- New York state is gearing up for some changes in requirements regarding bilingual education.
- Starting next fall, districts will be required to create bilingual options if 20 or more students speak the same non-English language. Districts currently only have to do so if there are 20 or more students in a single building who speak the same non-English language.
- Some options for districts working to meet the new regulations and create opportunities for growing immigrant student populations: single-language classrooms with all lessons taught in a language other than English, transitional bilingual classrooms that teach certain subjects in students' native tongues and others in English, and dual-language programs that divide classes during instructional time to teach lessons in the language that best suits particular students.
With the shift coming next fall, there is more emphasis in changing the perception of bilingual education. For example, there has been a proposal to give bilingual students a special seal on their diploma to recognize their accomplishments.

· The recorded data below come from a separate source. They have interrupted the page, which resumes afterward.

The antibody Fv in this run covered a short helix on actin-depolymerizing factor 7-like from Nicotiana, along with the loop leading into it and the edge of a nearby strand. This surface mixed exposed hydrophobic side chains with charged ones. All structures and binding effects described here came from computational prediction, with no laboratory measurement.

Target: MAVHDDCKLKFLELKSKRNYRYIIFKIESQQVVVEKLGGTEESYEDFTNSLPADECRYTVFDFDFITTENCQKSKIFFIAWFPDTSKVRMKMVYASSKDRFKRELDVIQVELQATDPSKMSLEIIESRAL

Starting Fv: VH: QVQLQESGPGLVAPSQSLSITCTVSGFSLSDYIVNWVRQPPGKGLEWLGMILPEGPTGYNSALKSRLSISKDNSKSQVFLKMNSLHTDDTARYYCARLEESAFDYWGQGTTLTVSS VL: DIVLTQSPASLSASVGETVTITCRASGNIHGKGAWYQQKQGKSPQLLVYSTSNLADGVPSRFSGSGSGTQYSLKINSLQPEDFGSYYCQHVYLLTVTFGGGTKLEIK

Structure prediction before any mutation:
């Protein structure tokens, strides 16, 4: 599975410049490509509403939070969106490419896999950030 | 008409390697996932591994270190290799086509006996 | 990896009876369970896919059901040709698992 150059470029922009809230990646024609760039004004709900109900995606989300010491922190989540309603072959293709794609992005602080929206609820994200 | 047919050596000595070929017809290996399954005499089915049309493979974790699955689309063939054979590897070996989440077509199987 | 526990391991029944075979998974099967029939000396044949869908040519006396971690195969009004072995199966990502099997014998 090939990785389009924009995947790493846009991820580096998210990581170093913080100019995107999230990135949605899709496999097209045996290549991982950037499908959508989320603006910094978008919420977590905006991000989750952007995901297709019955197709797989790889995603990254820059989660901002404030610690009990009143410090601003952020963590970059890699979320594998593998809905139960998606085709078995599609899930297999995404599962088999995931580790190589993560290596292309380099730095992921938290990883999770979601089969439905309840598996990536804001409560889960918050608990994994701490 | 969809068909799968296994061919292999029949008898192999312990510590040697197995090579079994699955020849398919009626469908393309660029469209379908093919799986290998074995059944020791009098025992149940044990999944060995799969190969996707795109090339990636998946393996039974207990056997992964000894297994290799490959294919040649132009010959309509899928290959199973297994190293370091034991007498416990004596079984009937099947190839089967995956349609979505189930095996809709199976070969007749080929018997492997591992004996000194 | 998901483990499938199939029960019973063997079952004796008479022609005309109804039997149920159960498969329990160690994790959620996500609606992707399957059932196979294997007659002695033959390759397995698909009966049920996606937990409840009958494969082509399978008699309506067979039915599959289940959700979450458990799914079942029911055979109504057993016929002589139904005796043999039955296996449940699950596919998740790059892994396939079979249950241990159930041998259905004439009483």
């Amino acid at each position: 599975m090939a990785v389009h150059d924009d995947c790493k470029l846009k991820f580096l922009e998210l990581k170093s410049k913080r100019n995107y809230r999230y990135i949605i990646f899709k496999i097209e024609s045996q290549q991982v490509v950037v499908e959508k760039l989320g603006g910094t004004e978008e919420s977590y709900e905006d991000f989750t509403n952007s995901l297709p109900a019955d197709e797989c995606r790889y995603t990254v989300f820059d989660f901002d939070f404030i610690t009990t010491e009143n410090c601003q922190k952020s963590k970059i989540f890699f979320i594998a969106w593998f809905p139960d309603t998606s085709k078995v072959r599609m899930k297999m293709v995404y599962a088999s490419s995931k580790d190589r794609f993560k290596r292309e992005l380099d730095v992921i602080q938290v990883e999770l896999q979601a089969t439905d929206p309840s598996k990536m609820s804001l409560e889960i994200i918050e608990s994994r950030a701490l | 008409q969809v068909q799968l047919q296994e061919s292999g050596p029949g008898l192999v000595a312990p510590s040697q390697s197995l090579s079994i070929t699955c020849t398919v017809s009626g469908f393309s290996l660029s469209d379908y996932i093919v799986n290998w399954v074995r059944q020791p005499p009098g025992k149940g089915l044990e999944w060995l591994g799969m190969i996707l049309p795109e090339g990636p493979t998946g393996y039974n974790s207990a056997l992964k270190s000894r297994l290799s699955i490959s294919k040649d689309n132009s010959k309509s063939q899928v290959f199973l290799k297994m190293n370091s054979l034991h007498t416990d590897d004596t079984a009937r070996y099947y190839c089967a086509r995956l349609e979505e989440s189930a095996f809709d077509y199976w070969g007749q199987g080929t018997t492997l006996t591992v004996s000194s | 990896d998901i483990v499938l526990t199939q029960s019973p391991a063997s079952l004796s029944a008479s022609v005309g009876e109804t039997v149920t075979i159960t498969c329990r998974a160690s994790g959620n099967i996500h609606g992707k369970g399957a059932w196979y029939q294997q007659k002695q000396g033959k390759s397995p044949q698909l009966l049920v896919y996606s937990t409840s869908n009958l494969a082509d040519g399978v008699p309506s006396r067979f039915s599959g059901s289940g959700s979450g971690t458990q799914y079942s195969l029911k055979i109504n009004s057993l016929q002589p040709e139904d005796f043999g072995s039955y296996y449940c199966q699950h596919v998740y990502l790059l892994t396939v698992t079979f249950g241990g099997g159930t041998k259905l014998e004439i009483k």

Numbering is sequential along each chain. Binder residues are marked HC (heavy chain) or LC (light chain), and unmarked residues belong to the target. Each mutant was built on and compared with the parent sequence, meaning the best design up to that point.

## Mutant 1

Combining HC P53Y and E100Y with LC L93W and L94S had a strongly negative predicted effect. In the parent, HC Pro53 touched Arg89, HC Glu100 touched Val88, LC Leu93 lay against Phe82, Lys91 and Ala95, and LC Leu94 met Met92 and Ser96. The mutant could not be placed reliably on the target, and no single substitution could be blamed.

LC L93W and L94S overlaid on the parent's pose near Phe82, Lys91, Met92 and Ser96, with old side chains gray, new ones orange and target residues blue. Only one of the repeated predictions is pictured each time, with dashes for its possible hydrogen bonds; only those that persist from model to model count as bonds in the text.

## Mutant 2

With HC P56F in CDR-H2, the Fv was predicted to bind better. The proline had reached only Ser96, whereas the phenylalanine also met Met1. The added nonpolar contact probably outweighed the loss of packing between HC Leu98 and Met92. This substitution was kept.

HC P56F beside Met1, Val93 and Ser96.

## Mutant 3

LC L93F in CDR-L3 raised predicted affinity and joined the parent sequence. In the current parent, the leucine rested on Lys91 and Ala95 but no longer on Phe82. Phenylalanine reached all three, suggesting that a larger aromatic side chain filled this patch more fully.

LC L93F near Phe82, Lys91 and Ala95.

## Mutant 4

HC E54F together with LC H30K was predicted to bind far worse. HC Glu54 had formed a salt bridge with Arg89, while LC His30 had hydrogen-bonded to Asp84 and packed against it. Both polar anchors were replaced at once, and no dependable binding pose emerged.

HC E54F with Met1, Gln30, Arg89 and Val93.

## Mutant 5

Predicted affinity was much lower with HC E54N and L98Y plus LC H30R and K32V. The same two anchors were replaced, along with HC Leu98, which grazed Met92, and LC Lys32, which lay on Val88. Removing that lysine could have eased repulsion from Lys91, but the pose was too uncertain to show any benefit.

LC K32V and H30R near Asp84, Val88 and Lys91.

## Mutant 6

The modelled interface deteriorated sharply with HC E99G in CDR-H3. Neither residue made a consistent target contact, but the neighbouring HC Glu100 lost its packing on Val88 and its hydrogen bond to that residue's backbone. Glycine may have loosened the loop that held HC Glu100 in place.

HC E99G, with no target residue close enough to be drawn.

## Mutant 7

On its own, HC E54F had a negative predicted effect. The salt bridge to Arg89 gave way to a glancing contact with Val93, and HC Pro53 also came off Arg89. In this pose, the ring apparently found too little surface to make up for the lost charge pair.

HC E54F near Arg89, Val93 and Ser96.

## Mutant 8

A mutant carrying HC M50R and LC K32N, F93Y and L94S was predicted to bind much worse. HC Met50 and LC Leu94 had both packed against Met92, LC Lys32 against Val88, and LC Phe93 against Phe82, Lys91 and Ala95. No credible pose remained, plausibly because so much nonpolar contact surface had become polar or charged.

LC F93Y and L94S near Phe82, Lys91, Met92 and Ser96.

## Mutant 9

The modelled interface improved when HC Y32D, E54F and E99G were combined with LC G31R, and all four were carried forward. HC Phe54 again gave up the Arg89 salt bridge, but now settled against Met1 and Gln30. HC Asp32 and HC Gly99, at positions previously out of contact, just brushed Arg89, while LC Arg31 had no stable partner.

Bilingual education is an often debated and discussed topic, especially in California where a bill before Gov. Jerry Brown could in 2016 give the state's voters the option to annul Proposition 227, a bill that requires most schools to teach only in English. Prop 227, which essentially bans bilingual education, was introduced to the state in 1998.
Bans on bilingual education grew in part out of fear that immigrant students would not learn English if given the option to continue speaking in their native language. This, however, is not true according to Yale University linguistic professor Claire Bowern, who recently penned an essay where she set out to dispel that notion with evidence that children of immigrants become fluent in a country's major language within a generation. Bowern additionally argued that bilingual education is beneficial for all students, not just the affluent.
Aiding the arguments of bilingual education advocates, like Bowern, is growing evidence that learning more than one-language can be an asset to developmental growth and attention spans. Researchers at York University in Toronto recently published a study finding that learning to juggle two languages in your mind actually strengthens the brain's functions and improves attention.